[Start of section]
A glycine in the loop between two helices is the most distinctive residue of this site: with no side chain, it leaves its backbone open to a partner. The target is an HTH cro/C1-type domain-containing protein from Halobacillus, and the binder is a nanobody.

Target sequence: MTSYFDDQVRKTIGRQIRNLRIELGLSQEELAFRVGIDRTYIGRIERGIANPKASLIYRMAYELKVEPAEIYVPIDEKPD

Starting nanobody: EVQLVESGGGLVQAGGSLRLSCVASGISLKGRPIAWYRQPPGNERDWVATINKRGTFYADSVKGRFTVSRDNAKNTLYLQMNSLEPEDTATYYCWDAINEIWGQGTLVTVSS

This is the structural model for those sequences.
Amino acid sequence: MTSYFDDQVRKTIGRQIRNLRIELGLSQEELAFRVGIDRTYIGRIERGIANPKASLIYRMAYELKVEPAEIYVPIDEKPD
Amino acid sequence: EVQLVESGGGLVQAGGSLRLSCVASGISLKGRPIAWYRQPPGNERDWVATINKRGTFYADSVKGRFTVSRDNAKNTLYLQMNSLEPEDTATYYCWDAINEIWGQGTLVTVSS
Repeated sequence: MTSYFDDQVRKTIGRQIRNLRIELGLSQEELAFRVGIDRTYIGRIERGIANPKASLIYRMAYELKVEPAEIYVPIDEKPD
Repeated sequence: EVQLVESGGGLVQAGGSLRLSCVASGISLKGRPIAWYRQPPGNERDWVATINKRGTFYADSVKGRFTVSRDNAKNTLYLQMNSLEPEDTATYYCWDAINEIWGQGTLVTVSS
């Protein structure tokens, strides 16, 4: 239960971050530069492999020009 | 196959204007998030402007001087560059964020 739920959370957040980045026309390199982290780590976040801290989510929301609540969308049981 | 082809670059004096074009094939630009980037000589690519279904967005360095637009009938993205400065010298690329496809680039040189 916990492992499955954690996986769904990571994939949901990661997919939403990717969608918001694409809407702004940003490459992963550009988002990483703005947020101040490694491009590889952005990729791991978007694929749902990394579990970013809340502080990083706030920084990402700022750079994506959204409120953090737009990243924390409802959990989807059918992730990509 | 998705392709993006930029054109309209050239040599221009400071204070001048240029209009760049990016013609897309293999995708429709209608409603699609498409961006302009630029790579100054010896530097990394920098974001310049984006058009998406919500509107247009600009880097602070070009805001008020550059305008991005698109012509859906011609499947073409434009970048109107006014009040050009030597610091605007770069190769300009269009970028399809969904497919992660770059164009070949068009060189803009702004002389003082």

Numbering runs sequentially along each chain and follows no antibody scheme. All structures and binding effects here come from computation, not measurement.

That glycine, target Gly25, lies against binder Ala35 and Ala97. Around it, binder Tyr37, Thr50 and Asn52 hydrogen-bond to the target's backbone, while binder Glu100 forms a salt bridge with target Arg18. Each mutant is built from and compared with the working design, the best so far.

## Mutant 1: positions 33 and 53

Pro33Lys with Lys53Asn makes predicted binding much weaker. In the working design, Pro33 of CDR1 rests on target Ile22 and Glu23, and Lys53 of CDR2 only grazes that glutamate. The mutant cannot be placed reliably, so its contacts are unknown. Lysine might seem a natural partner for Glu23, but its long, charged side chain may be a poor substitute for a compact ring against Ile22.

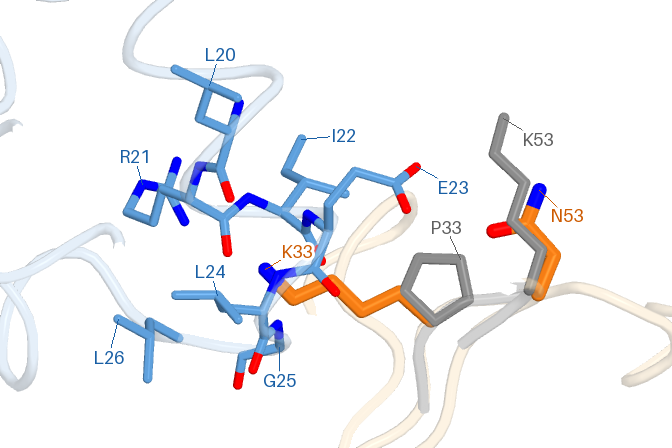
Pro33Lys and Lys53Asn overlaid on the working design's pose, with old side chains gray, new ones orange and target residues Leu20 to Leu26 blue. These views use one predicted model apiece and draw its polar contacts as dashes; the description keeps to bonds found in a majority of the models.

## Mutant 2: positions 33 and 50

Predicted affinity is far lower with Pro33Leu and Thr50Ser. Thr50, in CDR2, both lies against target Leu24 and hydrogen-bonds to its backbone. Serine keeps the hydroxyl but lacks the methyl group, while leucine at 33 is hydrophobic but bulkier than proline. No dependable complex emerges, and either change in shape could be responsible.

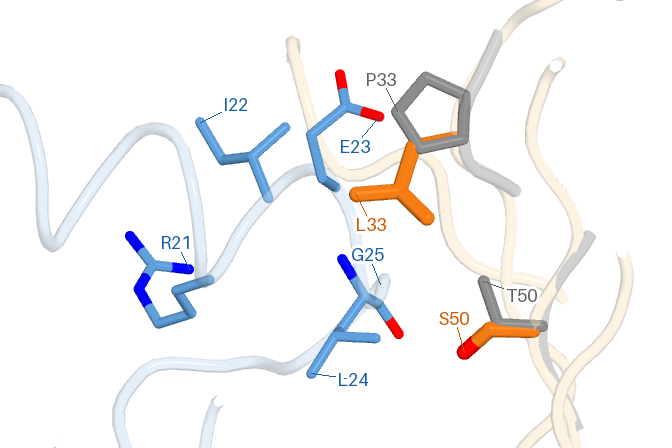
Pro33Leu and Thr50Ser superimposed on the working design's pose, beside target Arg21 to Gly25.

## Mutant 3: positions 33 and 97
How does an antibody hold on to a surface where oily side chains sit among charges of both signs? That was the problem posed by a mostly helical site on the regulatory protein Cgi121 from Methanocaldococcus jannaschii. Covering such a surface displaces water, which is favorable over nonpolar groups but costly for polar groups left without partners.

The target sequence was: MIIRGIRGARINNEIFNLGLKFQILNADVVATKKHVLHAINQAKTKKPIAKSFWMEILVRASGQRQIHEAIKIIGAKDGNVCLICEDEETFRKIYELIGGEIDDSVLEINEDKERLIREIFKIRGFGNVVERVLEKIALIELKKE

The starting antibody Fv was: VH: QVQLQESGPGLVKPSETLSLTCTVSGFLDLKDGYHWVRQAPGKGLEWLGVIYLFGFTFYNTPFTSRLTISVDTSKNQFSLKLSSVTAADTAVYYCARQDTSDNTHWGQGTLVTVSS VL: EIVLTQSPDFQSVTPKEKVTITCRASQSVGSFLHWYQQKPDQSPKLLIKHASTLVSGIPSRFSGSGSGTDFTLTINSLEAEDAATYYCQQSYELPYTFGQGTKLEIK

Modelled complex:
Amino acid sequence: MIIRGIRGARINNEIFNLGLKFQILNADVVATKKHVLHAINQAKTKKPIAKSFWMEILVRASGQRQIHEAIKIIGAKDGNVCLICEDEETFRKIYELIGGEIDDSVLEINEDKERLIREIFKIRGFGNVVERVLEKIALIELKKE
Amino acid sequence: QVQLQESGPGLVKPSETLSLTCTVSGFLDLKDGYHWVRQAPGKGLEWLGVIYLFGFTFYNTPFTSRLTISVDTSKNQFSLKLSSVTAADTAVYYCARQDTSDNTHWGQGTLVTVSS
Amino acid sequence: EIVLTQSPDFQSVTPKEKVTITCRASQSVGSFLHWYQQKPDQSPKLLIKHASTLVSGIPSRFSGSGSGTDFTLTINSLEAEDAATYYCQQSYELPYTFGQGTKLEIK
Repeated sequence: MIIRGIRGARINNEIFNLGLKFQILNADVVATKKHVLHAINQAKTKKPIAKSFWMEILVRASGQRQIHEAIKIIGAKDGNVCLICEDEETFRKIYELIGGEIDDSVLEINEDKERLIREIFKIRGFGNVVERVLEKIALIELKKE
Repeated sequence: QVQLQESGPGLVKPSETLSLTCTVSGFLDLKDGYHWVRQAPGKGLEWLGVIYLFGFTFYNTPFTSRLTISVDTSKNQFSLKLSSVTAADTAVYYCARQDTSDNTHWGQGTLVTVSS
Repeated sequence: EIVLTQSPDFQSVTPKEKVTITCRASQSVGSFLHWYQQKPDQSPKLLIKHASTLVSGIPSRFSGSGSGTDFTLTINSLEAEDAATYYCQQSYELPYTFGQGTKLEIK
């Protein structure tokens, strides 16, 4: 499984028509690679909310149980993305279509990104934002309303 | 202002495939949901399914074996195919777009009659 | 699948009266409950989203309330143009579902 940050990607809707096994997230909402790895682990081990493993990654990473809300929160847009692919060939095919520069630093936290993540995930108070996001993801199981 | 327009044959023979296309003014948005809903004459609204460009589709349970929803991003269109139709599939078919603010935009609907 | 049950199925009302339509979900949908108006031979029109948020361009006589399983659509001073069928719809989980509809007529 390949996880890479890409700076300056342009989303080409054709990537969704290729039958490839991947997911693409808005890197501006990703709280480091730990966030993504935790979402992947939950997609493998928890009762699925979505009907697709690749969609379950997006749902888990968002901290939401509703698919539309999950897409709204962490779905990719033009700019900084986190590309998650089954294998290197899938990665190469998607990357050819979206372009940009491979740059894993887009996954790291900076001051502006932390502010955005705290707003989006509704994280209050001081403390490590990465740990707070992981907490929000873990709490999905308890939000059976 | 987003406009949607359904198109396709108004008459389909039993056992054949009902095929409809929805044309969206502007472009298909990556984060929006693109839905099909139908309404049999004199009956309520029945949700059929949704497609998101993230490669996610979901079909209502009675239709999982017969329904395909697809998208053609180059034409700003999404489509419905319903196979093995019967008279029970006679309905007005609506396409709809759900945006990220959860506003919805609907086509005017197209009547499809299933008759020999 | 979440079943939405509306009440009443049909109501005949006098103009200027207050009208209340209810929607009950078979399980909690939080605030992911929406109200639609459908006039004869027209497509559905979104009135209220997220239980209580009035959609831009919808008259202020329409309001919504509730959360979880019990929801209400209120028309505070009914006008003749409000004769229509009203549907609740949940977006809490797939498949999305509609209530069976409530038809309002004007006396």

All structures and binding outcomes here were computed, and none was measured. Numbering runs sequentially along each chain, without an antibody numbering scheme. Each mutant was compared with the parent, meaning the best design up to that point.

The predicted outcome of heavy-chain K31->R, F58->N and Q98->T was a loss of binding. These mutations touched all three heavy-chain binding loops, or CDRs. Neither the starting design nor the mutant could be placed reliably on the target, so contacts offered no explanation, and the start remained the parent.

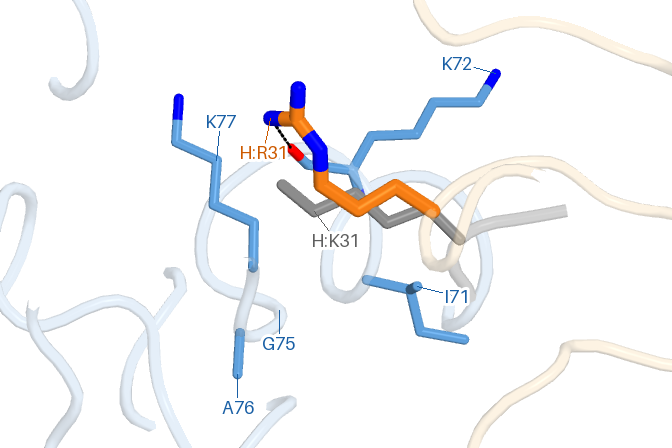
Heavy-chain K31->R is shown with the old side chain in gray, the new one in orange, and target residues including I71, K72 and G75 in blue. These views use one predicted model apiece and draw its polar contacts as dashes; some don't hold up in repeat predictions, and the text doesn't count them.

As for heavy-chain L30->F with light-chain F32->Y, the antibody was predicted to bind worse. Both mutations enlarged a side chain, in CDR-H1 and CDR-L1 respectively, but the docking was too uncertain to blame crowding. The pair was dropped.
[End of section]
[Start of section]
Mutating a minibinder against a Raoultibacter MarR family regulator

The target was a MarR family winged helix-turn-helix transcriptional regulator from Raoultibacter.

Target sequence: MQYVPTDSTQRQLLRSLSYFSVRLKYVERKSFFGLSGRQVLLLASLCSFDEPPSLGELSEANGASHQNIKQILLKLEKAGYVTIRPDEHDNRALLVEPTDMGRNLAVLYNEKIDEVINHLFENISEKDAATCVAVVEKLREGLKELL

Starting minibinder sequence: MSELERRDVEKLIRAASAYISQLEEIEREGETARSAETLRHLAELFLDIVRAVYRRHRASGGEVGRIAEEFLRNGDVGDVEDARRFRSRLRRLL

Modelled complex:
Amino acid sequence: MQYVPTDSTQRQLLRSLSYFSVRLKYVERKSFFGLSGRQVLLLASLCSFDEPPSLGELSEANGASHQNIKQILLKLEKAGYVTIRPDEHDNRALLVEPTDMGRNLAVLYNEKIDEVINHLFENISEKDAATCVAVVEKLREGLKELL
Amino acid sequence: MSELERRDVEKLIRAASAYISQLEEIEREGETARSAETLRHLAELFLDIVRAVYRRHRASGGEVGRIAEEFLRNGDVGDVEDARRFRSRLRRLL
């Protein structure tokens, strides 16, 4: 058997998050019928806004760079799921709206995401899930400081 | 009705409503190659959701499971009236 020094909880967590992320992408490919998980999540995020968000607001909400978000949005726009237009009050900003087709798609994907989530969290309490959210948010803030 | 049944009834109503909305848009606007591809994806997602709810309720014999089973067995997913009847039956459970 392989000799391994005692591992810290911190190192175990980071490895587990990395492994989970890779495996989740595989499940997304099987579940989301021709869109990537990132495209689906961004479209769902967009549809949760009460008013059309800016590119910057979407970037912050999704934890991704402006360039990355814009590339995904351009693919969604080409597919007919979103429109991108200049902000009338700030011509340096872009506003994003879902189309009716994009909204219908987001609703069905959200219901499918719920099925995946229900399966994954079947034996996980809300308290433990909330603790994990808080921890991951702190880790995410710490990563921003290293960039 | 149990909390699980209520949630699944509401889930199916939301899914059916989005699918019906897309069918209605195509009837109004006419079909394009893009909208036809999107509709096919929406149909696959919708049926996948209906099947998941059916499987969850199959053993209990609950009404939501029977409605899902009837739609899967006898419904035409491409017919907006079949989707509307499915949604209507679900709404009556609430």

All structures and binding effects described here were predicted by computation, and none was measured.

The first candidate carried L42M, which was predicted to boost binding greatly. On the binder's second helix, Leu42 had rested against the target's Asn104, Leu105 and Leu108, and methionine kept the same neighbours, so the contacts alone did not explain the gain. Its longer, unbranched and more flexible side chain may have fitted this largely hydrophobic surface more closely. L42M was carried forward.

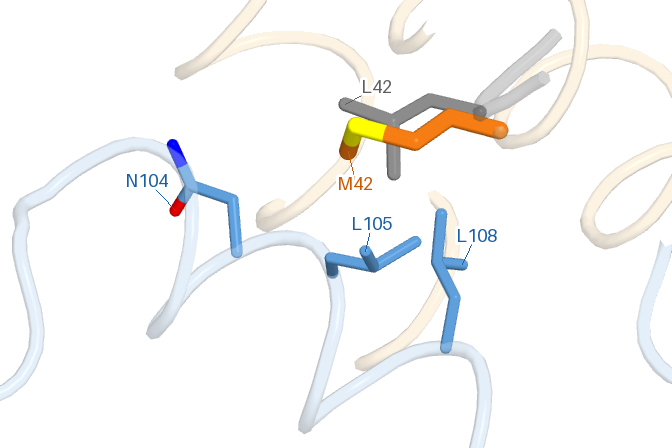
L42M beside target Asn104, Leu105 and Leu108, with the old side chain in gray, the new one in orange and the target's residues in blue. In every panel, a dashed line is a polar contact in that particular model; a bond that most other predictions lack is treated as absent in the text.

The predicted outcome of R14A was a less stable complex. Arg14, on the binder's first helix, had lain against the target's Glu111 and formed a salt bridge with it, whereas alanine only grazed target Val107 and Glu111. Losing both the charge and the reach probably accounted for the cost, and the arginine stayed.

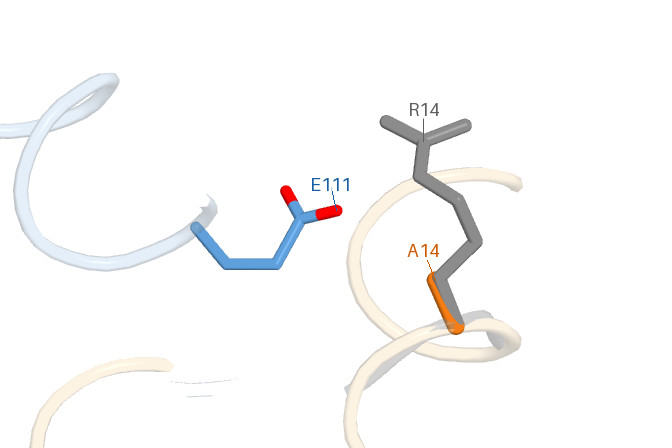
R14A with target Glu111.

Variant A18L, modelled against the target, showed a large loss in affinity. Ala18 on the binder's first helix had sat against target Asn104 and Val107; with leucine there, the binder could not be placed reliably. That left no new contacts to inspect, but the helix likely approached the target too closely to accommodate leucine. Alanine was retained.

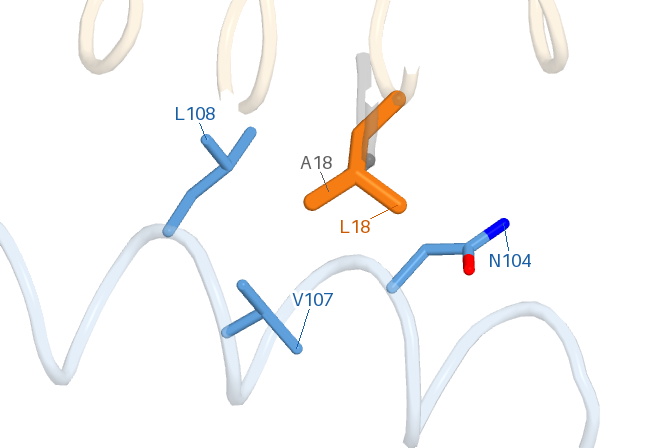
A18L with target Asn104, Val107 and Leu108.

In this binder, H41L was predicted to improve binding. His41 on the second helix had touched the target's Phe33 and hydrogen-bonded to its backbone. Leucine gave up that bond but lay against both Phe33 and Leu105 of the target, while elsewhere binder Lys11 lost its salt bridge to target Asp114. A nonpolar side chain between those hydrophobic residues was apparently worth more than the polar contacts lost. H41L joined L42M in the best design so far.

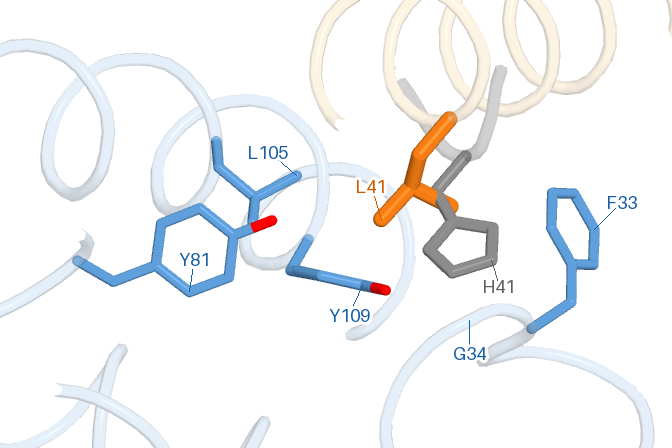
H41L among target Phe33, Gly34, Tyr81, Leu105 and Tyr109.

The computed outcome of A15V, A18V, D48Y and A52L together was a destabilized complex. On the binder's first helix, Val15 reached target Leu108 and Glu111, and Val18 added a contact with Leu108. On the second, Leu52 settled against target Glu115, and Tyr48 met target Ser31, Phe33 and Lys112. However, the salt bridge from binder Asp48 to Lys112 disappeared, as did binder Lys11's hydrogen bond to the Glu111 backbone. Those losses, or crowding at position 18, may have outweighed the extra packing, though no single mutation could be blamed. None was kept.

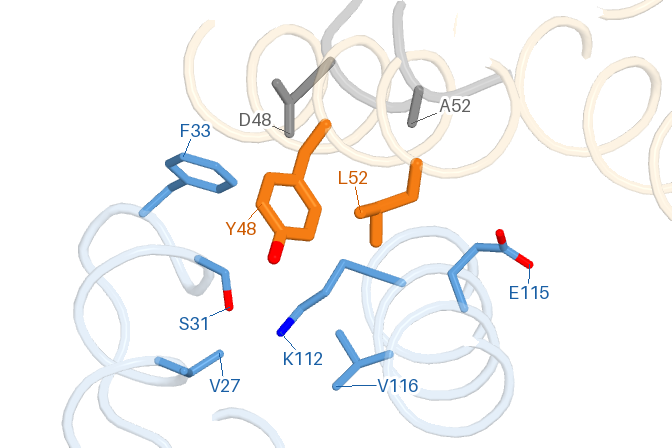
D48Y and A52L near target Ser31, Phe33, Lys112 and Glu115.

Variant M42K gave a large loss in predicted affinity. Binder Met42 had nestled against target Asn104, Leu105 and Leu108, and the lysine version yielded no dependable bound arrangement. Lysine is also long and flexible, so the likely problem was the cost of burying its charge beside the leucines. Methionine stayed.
[End of section]
- [Work task]: Please give back exactly the lines of the listing above that run from the one containing "16, 4: 239960971050530069492999020009" through the one containing "Numbering runs sequentially along each chain and", and only those.

- [Solution to this exercise]:
């Protein structure tokens, strides 16, 4: 239960971050530069492999020009 | 196959204007998030402007001087560059964020 739920959370957040980045026309390199982290780590976040801290989510929301609540969308049981 | 082809670059004096074009094939630009980037000589690519279904967005360095637009009938993205400065010298690329496809680039040189 916990492992499955954690996986769904990571994939949901990661997919939403990717969608918001694409809407702004940003490459992963550009988002990483703005947020101040490694491009590889952005990729791991978007694929749902990394579990970013809340502080990083706030920084990402700022750079994506959204409120953090737009990243924390409802959990989807059918992730990509 | 998705392709993006930029054109309209050239040599221009400071204070001048240029209009760049990016013609897309293999995708429709209608409603699609498409961006302009630029790579100054010896530097990394920098974001310049984006058009998406919500509107247009600009880097602070070009805001008020550059305008991005698109012509859906011609499947073409434009970048109107006014009040050009030597610091605007770069190769300009269009970028399809969904497919992660770059164009070949068009060189803009702004002389003082």

Numbering runs sequentially along each chain and follows no antibody scheme. All structures and binding effects here come from computation, not measurement.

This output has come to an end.